[Records excerpted from a collection]
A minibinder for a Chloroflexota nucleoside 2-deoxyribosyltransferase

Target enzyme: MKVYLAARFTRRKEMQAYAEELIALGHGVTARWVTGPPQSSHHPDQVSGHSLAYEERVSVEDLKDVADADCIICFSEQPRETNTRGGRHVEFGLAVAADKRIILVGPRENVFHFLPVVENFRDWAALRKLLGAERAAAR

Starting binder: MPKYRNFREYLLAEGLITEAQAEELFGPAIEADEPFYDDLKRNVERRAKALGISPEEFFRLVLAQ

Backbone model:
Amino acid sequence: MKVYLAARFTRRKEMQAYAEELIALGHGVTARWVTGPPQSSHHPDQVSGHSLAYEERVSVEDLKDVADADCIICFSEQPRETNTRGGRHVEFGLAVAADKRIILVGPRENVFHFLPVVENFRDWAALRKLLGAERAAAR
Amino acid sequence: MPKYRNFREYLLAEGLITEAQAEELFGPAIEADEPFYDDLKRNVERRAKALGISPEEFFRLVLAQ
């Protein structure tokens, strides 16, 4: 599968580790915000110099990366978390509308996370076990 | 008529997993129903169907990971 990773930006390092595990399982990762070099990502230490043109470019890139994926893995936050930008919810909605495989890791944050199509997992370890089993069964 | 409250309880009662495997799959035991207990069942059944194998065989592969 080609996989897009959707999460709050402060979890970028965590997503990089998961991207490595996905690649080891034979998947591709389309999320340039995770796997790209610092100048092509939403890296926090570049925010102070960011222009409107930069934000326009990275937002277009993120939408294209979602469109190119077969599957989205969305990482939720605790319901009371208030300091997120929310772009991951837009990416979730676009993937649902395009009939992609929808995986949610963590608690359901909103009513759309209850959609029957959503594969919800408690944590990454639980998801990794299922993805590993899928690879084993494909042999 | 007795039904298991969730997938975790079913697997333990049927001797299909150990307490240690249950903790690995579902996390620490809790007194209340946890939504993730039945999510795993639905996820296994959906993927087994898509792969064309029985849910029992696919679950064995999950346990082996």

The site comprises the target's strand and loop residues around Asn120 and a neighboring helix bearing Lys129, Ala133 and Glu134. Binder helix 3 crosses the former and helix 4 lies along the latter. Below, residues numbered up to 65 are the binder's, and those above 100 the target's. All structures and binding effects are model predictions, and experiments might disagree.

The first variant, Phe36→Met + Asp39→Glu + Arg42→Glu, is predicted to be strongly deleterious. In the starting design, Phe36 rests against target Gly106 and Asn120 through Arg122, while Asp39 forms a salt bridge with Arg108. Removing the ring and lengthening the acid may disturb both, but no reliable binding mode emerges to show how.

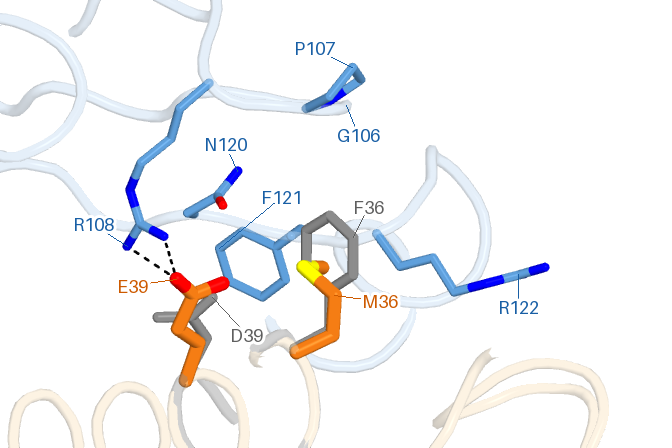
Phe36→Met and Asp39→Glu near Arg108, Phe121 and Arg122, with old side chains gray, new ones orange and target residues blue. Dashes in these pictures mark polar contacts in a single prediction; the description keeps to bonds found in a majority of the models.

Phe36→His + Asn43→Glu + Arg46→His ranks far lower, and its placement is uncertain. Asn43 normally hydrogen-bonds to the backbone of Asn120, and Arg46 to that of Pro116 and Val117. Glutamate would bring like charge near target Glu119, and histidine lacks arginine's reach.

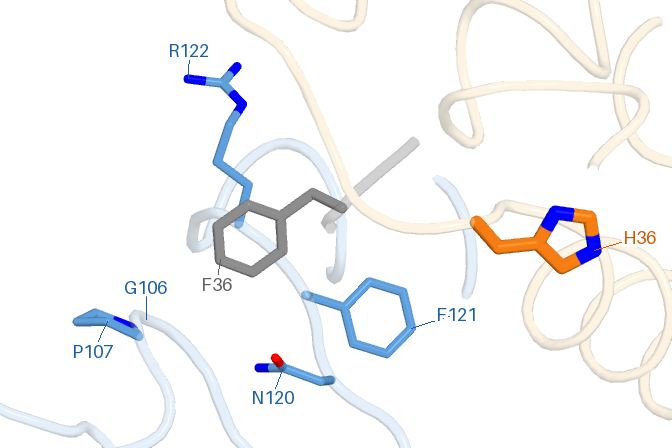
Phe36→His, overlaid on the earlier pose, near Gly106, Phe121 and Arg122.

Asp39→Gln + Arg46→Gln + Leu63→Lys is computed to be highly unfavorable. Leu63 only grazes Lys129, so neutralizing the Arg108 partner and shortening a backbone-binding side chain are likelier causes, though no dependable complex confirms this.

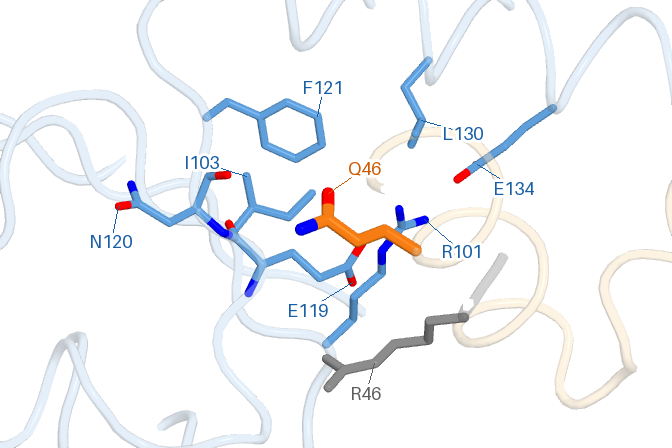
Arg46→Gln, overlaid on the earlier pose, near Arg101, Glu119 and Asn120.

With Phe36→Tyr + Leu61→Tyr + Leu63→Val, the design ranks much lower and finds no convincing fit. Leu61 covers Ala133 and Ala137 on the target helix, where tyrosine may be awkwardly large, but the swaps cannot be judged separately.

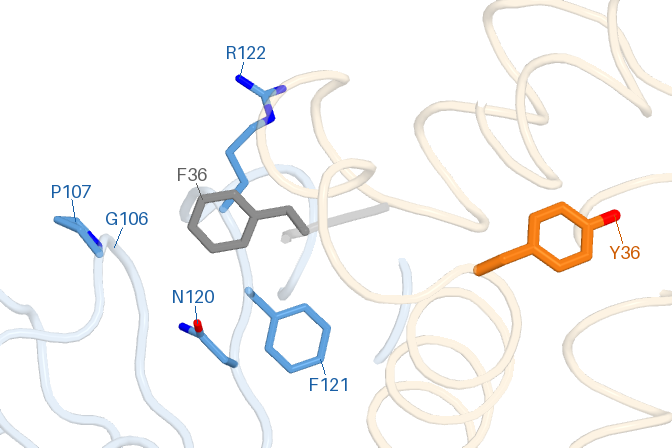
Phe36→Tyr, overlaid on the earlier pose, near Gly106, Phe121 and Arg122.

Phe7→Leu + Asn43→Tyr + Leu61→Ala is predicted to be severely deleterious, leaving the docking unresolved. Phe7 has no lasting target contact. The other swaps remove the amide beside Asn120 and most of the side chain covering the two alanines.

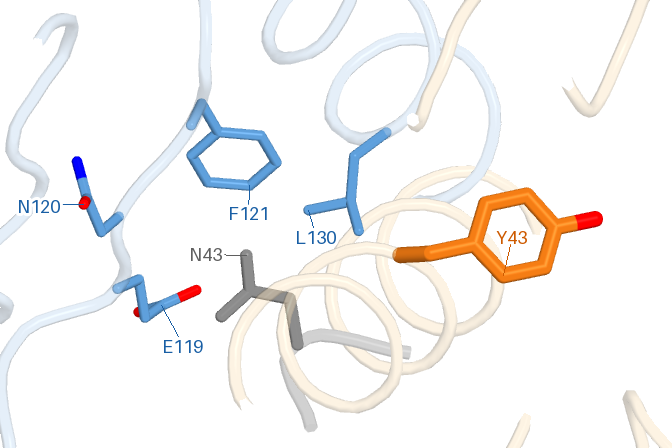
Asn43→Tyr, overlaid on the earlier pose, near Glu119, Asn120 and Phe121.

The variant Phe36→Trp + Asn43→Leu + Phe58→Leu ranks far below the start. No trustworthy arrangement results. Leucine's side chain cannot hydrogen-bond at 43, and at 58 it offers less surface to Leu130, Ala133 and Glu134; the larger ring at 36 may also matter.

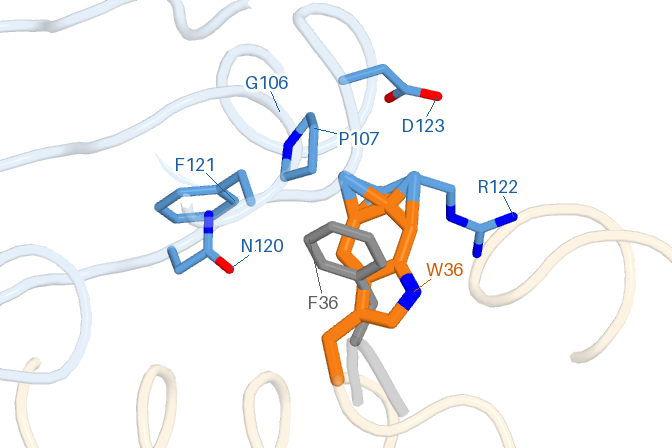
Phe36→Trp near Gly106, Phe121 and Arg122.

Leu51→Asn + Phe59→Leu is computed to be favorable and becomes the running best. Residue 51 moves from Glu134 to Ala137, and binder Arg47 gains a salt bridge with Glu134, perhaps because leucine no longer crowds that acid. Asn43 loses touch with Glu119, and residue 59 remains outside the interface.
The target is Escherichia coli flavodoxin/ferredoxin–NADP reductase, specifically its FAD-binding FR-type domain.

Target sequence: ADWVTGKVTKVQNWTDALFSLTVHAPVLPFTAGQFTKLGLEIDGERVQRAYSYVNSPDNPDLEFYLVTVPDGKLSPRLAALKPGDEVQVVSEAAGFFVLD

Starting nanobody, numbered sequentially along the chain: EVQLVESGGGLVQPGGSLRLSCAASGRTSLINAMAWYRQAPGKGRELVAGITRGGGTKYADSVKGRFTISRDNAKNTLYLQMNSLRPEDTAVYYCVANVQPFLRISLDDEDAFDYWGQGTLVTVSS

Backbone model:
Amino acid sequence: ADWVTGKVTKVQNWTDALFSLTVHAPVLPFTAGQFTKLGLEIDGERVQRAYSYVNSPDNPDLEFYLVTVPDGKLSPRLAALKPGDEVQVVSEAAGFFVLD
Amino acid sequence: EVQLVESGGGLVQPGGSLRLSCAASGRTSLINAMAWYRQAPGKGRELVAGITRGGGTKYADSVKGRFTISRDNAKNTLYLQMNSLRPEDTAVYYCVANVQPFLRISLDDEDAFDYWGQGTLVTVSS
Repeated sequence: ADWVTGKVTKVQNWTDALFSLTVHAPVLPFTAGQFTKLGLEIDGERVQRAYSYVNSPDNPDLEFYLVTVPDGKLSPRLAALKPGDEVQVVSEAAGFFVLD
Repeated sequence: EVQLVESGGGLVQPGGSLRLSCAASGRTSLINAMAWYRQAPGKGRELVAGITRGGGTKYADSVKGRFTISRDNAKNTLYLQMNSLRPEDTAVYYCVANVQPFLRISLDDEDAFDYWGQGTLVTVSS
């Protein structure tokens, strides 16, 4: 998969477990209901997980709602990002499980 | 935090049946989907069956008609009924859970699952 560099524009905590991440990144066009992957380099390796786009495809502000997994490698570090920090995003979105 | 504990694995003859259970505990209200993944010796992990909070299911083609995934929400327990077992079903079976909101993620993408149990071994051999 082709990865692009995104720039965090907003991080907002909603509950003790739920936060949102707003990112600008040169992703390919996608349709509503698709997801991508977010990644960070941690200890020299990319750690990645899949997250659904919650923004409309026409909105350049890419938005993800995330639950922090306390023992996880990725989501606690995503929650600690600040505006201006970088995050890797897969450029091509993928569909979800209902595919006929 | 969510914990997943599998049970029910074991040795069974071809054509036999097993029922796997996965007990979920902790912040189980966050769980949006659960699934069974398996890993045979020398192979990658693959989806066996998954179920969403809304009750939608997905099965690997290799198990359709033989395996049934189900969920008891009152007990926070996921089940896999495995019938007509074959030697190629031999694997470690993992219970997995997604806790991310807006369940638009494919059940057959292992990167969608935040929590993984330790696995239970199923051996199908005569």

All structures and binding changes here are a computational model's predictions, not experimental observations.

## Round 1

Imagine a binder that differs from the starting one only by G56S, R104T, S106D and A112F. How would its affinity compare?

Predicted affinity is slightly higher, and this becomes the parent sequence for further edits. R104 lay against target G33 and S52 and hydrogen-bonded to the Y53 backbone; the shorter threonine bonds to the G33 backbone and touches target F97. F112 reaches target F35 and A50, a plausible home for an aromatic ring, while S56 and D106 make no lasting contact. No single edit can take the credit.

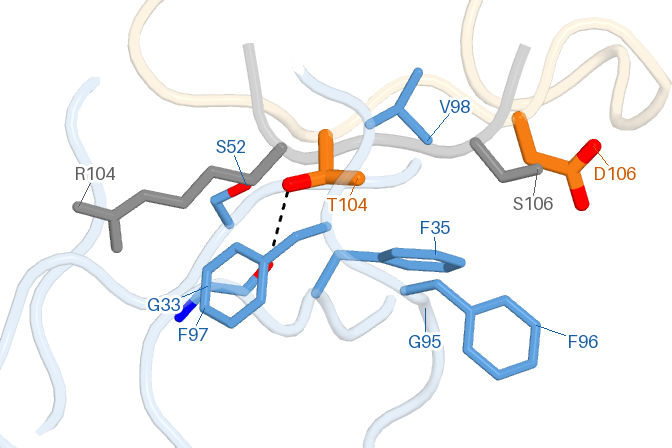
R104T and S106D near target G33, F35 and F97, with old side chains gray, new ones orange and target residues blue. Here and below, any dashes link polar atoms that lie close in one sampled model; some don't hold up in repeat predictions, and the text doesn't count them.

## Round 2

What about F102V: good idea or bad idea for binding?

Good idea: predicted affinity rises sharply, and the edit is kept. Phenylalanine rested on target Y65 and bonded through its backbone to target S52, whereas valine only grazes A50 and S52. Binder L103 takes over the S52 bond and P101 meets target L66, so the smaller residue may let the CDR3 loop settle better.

• [WHAT YOU SHOULD DO] List every line above that holds the word "MPKYRNFREYLLAEGLITEAQAEELFGPAIEADEPFYDDLKRNVERRAKALGISPEEFFRLVLAQ".

• [TASK ANSWER]
Starting binder: MPKYRNFREYLLAEGLITEAQAEELFGPAIEADEPFYDDLKRNVERRAKALGISPEEFFRLVLAQ
Amino acid sequence: MPKYRNFREYLLAEGLITEAQAEELFGPAIEADEPFYDDLKRNVERRAKALGISPEEFFRLVLAQ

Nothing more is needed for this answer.